The Luxembourg-based judges rejected that approach on the grounds that it was disproportionate.

Yet yesterday’s ruling clarifies that service providers still have a role to play in the fight against piracy.

“An ISP which allows its customers to access protected subject-matter, made available to the public on the internet by a third party, is an intermediary whose services are used to infringe a copyright,” reads a note issued by the Court.

Because ISPs have a role in the copyright infringements, they can therefore be legitimately asked to prevent illegal activities by blocking access to specific websites, the Court concludes.

This is not a filtering activity, because ISPs will be requested to do so by copyright holders damaged by the violations. ISPs will not have to carry out controls on their own initiative, as the filtering proposals implied.

The Court was also careful to underline that in obliging ISPs to block access to specific websites, national authorities have to respect the right of service providers to conduct their business and the right of users to access information.

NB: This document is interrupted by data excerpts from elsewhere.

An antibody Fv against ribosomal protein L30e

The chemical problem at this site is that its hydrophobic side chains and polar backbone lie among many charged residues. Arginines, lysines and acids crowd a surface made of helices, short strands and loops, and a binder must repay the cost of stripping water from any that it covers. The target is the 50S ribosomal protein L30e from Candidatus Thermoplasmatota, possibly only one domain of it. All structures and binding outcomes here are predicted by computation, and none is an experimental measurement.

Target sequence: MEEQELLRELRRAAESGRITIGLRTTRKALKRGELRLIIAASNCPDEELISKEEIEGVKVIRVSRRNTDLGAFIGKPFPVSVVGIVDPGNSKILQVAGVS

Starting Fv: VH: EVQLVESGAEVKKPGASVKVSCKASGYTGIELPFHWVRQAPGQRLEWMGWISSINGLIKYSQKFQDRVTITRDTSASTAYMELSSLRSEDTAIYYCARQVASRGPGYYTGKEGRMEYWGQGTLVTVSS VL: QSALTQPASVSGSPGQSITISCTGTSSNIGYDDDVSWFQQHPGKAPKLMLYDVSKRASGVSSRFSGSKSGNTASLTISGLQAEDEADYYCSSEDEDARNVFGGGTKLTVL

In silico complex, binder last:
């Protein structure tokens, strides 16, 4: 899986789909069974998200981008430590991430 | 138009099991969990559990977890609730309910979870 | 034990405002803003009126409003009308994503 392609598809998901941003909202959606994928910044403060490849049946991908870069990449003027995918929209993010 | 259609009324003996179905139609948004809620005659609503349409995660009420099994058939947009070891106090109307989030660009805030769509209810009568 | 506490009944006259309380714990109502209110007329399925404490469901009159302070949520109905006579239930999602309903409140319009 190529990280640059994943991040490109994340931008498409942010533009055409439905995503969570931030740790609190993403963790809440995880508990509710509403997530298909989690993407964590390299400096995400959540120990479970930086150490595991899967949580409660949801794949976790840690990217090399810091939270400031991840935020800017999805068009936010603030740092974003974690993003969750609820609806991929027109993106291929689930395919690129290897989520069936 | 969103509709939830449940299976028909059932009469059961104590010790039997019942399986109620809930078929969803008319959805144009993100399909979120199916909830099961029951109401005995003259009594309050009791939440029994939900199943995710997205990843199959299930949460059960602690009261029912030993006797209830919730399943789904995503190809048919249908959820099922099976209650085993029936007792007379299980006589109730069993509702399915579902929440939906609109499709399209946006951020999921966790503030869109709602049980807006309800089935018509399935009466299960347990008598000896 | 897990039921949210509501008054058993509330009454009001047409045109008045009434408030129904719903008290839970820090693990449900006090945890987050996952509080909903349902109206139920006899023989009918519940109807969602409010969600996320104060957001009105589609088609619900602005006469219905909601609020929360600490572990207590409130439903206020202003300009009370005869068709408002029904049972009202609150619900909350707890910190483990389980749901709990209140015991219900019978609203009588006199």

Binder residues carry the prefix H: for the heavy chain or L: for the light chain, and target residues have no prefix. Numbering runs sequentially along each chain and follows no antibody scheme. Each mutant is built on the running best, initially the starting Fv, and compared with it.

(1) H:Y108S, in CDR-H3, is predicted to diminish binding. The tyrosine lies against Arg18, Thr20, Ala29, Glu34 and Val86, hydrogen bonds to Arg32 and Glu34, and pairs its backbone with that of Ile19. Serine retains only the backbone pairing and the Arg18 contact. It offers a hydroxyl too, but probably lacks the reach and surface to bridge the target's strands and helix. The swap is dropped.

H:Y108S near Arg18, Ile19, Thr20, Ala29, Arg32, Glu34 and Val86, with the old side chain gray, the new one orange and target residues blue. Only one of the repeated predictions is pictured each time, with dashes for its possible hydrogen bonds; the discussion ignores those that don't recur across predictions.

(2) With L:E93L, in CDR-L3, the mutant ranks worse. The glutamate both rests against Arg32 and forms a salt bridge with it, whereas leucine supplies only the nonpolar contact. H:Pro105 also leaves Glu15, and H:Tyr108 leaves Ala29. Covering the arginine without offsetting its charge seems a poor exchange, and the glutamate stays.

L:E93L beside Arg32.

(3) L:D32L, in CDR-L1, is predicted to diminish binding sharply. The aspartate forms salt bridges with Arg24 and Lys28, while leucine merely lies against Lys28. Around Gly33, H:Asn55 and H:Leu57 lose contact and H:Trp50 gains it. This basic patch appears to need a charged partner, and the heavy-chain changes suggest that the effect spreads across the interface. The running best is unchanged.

Both principles are crucial in the EU legislation.

Therefore, national judges have to make sure that possible restrictive measures respect these basic principles in order to be considered lawful.

Music and movie producers have pushed initiatives to stop illegal downloading or streaming of copyrighted material on the Internet, with mixed success.

In November 2011, the European Court of Justice issued a historic ruling establishing that member states cannot impose the filtering of the Internet for the purpose of preventing illegal downloads of copyrighted files.

This ruling was reinforced in February 2012, when the Court stated that online social networks cannot be forced to block users from downloading content illegally, as this would push up their costs and infringe privacy. 

Right-holders suffered another setback when the European Parliament rejected ACTA, an international anti-piracy agreement that was heavily criticised for curbing online freedom and inviting large-scale Internet surveillance.